**PROBLEM**
Copy the lines below, please, starting with the one that contains "At the start, the" and ending with the last. Pictures stay out.

Source data:
........

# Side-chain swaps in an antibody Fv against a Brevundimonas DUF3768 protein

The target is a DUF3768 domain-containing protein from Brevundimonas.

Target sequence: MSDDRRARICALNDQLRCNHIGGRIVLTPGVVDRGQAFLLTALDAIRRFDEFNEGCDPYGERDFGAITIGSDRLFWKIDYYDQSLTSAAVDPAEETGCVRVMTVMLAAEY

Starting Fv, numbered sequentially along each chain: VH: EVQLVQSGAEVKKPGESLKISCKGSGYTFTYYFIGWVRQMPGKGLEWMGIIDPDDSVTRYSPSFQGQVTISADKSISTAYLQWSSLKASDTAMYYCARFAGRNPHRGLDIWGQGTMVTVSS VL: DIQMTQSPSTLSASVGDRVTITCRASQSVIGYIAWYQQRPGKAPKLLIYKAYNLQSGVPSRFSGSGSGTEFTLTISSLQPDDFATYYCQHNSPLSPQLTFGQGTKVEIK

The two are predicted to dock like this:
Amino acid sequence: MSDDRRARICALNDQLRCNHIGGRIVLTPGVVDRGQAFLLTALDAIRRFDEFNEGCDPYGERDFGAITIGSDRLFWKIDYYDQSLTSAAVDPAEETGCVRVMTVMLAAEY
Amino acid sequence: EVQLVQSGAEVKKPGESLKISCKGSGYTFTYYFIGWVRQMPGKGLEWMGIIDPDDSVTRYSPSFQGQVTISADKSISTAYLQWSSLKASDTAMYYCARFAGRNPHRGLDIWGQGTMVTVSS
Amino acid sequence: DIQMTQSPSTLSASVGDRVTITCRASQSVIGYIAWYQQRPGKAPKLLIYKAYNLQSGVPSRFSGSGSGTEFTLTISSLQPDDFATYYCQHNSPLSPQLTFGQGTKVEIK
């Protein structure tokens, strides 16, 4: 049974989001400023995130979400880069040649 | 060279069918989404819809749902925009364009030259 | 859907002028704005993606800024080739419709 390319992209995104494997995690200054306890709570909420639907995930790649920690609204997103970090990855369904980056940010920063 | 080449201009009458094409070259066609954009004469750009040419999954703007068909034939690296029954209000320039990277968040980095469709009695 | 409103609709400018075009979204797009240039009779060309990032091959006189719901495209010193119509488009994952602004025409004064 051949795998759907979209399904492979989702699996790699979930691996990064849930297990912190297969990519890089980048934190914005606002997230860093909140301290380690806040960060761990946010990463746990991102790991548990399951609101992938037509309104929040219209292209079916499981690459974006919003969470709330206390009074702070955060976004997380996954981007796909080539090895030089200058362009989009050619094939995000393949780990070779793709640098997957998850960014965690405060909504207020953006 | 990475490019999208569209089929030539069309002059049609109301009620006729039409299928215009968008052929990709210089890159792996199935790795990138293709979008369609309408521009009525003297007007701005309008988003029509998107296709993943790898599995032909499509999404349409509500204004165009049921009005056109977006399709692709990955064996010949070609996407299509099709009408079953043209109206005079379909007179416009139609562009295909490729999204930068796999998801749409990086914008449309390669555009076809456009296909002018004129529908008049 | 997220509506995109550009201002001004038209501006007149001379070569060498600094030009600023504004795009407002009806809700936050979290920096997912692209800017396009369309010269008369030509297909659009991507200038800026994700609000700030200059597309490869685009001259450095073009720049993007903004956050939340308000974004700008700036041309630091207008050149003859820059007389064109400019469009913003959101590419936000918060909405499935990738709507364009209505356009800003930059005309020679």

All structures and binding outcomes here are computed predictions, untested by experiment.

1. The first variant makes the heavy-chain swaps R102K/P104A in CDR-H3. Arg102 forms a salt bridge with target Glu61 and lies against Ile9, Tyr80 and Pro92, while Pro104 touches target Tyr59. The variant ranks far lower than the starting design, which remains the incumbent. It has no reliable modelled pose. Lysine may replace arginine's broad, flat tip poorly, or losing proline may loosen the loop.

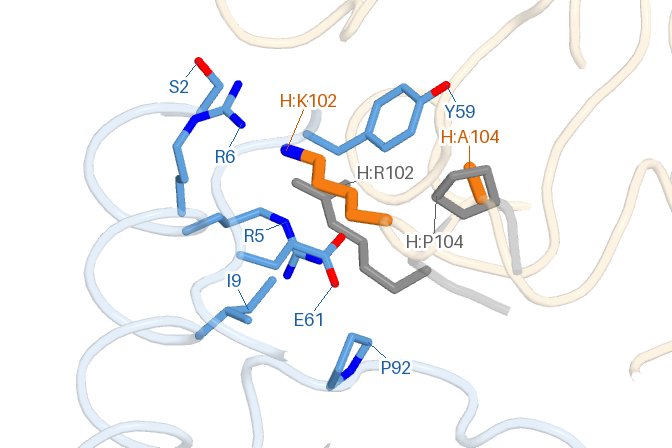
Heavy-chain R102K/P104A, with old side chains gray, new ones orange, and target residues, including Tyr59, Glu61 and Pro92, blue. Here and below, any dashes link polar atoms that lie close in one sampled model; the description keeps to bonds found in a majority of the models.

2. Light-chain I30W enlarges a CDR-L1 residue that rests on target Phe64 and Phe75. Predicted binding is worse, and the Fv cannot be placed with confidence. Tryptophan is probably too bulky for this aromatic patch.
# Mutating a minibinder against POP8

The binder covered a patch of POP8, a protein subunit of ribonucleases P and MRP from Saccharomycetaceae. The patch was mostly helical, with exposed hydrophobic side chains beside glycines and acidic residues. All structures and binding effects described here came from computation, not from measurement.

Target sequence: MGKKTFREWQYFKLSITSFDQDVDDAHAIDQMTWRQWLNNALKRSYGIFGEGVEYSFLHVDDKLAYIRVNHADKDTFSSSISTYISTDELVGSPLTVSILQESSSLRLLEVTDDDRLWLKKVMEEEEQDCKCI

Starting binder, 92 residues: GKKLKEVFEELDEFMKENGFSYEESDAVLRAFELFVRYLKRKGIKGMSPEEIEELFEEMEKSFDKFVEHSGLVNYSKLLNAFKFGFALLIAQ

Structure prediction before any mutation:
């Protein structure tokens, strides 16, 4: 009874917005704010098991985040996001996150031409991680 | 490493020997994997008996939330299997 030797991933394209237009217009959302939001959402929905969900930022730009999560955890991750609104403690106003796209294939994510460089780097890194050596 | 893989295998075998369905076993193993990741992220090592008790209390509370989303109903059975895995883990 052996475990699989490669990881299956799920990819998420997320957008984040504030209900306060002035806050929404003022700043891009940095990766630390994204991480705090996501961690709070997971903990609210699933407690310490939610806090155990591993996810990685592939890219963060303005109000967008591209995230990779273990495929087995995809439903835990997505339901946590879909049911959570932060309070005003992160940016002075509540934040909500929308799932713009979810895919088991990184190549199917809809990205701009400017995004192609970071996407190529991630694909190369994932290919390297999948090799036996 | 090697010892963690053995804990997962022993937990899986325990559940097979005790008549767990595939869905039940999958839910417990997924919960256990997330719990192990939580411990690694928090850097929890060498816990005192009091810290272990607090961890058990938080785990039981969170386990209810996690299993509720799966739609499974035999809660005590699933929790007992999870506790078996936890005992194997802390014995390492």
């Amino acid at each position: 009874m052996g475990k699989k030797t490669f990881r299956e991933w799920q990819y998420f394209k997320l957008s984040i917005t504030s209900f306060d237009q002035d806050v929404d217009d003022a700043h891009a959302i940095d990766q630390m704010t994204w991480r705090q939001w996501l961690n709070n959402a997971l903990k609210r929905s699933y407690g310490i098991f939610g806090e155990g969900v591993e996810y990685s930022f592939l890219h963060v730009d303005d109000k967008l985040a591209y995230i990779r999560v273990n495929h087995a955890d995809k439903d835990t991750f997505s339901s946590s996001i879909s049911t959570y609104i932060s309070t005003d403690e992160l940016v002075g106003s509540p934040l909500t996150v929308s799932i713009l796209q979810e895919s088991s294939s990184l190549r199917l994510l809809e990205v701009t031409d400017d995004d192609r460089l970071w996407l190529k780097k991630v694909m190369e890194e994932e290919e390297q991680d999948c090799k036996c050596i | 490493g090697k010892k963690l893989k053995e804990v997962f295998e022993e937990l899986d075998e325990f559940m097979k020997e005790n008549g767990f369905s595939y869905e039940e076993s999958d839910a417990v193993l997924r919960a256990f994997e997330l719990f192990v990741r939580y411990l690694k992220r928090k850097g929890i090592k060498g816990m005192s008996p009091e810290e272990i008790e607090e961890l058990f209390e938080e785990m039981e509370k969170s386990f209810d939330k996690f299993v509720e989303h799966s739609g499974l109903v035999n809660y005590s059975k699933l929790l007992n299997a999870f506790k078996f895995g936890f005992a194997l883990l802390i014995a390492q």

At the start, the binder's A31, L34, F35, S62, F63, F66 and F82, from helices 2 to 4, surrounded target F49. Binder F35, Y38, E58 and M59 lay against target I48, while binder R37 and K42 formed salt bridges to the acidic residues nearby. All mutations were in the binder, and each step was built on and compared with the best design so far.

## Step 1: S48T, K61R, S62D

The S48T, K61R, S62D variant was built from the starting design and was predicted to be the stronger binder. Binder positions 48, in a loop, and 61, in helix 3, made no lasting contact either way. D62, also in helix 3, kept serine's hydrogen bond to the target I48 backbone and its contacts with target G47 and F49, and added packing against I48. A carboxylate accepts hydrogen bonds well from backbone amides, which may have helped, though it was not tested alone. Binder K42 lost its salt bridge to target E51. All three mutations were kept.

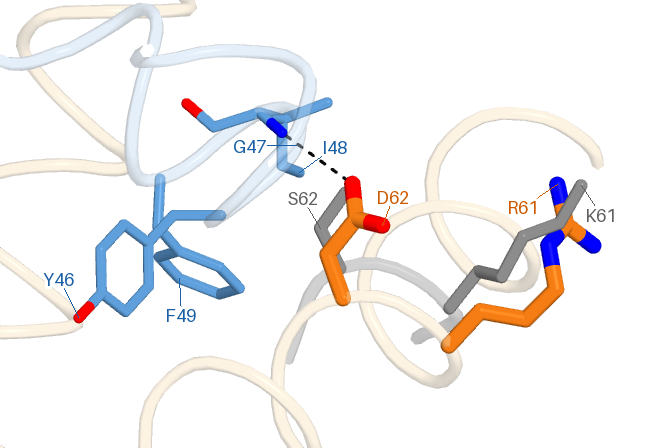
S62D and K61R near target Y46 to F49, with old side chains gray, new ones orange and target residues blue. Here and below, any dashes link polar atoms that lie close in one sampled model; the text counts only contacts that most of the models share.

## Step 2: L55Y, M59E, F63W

........

**EXERCISE OUTPUT**
At the start, the binder's A31, L34, F35, S62, F63, F66 and F82, from helices 2 to 4, surrounded target F49. Binder F35, Y38, E58 and M59 lay against target I48, while binder R37 and K42 formed salt bridges to the acidic residues nearby. All mutations were in the binder, and each step was built on and compared with the best design so far.

## Step 1: S48T, K61R, S62D

The S48T, K61R, S62D variant was built from the starting design and was predicted to be the stronger binder. Binder positions 48, in a loop, and 61, in helix 3, made no lasting contact either way. D62, also in helix 3, kept serine's hydrogen bond to the target I48 backbone and its contacts with target G47 and F49, and added packing against I48. A carboxylate accepts hydrogen bonds well from backbone amides, which may have helped, though it was not tested alone. Binder K42 lost its salt bridge to target E51. All three mutations were kept.

S62D and K61R near target Y46 to F49, with old side chains gray, new ones orange and target residues blue. Here and below, any dashes link polar atoms that lie close in one sampled model; the text counts only contacts that most of the models share.

## Step 2: L55Y, M59E, F63W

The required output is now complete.